:: Provided material

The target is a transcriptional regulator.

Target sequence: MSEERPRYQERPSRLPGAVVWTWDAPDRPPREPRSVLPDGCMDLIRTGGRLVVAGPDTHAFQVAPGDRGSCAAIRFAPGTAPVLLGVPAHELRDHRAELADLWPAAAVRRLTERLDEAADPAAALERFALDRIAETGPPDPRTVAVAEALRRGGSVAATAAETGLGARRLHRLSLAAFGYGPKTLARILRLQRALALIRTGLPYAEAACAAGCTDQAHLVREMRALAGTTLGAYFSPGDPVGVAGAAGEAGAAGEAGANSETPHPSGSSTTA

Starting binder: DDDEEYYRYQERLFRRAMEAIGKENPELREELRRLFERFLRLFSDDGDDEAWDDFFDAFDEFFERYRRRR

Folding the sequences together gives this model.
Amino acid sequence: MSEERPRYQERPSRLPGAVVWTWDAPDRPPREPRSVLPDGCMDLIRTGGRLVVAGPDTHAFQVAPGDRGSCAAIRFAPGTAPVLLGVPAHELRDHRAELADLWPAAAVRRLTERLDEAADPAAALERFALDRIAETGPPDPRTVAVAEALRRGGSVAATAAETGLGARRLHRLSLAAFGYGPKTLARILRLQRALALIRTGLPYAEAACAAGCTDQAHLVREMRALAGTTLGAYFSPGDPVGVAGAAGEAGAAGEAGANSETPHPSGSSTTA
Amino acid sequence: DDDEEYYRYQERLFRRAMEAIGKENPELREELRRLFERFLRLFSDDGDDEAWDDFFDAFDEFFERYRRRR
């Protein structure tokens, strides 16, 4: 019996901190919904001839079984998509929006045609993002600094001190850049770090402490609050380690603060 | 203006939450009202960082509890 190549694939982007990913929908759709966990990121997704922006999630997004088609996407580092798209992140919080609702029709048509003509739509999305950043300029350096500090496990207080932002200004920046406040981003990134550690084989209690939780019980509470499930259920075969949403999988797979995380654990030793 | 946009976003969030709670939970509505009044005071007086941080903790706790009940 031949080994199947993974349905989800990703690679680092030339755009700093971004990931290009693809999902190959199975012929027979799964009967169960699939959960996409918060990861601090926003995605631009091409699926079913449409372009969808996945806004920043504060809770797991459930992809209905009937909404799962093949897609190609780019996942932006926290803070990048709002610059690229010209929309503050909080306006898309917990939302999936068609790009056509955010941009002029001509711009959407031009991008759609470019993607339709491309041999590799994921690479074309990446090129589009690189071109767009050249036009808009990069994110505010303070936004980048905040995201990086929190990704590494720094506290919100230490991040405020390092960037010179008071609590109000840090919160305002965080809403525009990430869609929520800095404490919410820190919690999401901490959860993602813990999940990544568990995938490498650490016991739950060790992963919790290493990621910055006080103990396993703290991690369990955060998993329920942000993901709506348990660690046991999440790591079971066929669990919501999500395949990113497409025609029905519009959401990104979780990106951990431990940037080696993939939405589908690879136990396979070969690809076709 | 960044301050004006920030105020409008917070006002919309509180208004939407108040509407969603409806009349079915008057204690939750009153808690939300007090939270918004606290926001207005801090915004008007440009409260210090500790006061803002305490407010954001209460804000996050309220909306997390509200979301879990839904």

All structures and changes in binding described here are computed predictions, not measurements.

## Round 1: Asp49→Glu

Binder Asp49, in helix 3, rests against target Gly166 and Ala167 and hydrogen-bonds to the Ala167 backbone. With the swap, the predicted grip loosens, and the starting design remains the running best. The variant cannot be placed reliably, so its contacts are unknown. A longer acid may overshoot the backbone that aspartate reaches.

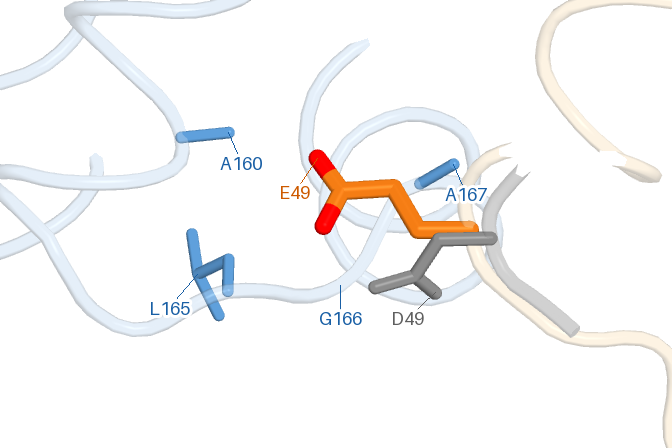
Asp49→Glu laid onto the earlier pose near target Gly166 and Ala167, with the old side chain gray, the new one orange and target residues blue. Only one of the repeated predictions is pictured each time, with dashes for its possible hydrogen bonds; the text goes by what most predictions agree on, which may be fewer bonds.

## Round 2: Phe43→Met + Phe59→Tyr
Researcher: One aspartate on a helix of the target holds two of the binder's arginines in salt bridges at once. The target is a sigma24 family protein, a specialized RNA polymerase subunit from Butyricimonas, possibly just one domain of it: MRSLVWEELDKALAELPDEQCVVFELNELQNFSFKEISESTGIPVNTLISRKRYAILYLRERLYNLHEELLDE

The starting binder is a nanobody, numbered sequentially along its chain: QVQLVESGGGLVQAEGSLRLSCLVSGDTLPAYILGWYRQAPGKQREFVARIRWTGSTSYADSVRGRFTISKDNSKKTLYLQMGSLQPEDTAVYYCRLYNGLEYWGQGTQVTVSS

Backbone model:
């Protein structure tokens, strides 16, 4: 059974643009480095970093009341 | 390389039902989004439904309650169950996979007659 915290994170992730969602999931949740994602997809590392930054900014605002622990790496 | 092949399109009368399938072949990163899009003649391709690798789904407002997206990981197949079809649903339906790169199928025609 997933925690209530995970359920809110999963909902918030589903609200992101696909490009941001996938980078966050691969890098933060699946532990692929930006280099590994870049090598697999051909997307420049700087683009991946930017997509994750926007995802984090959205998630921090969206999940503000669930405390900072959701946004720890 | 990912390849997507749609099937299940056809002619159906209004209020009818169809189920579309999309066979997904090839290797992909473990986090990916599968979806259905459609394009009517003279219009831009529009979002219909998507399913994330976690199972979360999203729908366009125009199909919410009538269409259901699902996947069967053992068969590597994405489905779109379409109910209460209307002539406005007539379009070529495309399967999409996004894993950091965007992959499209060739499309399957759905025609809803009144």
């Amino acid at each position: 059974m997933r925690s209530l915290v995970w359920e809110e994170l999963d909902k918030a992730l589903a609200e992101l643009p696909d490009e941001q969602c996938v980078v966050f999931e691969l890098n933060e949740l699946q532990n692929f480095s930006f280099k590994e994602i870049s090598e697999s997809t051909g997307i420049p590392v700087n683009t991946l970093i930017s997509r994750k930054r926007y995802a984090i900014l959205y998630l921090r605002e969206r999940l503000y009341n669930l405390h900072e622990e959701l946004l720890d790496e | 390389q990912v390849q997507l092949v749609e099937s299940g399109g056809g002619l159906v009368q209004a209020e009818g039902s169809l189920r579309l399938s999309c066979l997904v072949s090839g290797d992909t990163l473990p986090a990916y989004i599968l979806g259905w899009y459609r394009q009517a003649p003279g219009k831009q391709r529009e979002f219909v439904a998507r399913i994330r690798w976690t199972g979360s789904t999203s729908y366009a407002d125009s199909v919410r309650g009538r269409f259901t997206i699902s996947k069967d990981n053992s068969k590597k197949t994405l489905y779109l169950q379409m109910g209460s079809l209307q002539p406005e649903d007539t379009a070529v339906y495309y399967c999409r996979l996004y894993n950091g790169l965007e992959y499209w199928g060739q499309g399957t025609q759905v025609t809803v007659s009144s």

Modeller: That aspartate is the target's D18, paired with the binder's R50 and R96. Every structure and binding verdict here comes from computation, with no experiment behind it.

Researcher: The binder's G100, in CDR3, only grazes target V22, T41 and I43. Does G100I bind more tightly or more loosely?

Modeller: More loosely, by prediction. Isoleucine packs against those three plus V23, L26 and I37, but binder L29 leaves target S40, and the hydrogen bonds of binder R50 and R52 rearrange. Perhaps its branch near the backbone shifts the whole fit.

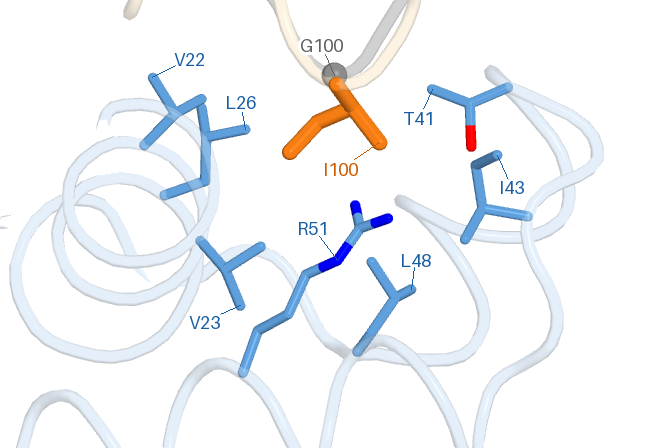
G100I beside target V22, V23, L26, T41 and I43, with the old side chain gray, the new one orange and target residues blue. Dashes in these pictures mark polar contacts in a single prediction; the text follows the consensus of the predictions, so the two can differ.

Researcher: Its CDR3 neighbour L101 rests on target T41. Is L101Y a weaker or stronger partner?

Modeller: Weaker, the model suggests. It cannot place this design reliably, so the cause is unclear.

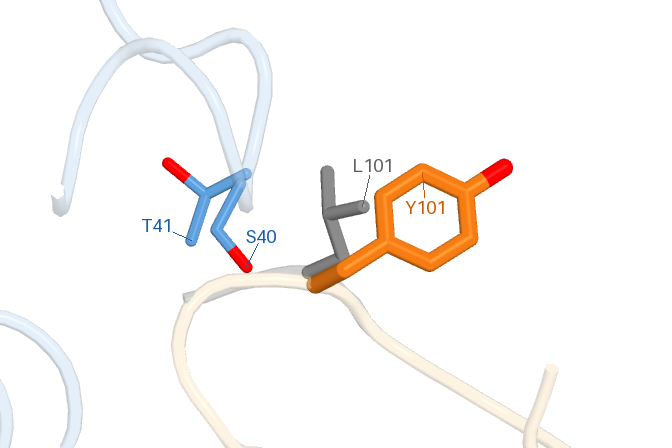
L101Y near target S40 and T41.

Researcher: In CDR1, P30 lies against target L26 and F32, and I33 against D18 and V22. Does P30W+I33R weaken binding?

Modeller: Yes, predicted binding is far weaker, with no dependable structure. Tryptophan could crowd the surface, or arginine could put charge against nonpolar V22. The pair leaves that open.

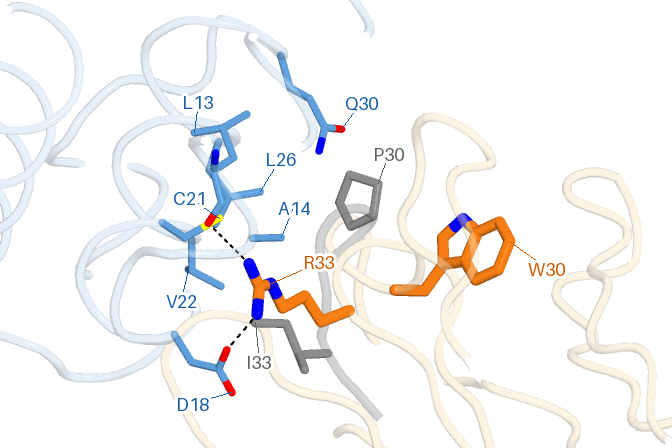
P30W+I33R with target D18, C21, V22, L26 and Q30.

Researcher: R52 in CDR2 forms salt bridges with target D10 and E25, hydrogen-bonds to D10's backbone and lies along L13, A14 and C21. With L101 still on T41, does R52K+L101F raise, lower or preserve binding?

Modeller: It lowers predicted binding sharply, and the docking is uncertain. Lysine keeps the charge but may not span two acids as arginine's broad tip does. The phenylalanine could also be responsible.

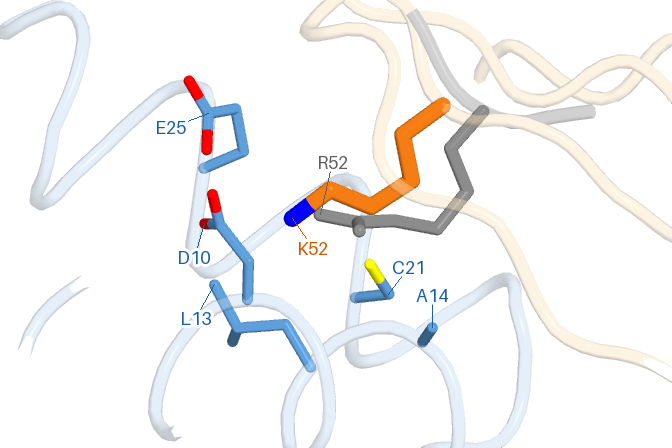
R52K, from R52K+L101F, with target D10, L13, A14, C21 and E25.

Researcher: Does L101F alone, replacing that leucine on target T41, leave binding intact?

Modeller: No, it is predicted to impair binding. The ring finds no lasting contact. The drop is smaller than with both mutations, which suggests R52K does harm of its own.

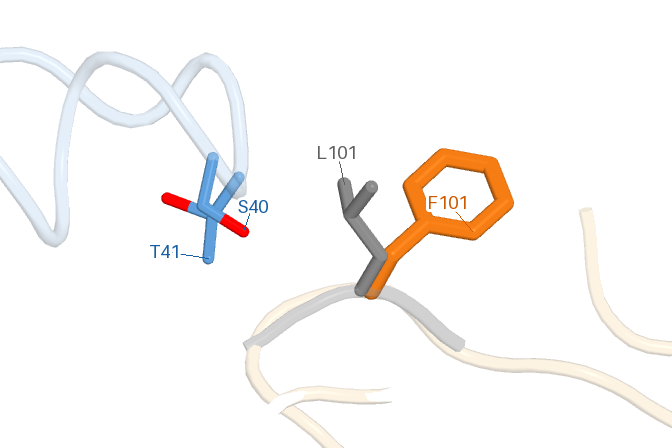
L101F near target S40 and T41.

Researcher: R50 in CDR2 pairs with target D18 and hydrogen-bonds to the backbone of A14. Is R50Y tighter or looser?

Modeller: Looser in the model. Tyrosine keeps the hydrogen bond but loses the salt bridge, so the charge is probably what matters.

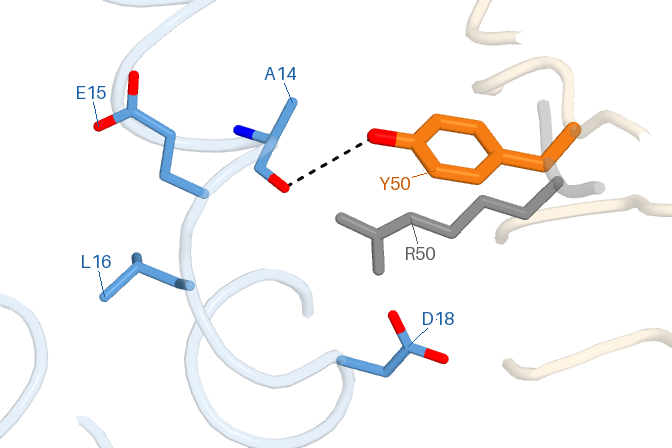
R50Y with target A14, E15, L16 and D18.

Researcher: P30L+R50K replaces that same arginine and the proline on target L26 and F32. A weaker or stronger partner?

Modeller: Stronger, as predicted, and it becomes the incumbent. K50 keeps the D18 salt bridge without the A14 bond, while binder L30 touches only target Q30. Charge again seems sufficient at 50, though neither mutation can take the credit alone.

::::
:: Provided material

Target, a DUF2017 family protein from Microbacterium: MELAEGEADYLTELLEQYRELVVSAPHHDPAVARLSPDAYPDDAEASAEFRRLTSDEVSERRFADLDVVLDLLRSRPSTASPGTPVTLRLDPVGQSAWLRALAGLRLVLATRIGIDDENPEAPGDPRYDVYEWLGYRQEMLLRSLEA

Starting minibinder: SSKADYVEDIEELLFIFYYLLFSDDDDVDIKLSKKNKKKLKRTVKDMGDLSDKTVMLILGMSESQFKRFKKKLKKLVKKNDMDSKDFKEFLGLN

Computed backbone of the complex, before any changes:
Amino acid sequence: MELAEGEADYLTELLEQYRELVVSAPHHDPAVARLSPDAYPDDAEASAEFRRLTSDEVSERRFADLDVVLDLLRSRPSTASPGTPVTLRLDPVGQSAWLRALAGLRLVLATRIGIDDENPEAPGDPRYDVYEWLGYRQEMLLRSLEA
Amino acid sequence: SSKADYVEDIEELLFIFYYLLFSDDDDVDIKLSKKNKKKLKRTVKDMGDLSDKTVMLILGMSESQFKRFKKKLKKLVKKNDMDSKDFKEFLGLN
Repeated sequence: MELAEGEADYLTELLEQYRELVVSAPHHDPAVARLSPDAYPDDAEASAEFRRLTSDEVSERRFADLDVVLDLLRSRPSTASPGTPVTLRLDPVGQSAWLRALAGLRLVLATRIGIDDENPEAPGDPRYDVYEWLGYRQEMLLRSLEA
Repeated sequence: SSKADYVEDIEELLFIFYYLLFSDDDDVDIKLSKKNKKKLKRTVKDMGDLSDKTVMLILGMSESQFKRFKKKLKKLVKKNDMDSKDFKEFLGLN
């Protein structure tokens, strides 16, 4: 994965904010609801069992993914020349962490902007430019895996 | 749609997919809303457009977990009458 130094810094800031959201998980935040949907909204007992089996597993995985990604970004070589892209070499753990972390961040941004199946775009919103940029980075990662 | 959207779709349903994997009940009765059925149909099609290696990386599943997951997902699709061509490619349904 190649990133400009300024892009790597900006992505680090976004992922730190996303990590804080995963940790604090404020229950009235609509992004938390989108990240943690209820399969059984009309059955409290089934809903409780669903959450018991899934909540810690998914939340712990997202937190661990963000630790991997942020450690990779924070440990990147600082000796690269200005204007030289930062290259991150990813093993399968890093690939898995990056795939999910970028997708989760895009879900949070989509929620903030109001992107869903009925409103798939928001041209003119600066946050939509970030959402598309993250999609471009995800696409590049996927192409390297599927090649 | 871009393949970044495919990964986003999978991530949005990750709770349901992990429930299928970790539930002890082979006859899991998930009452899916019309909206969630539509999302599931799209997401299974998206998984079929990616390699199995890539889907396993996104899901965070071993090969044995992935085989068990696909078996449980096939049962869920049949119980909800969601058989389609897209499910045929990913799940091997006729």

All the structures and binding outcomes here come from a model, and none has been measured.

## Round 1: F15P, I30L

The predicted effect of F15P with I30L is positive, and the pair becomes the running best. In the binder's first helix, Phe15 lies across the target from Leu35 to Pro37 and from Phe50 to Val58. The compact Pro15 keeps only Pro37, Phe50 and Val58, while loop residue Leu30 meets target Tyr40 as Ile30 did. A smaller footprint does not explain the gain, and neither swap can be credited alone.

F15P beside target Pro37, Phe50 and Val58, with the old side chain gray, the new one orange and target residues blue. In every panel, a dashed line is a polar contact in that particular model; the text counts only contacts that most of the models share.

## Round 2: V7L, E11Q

::::

Task statement
Beginning with the line that contains "Modeller: It lowers" and ending with the line that contains "R52K, from R52K+L101F, with", reproduce the listing exactly, pictures excluded.

Task result
Modeller: It lowers predicted binding sharply, and the docking is uncertain. Lysine keeps the charge but may not span two acids as arginine's broad tip does. The phenylalanine could also be responsible.

R52K, from R52K+L101F, with target D10, L13, A14, C21 and E25.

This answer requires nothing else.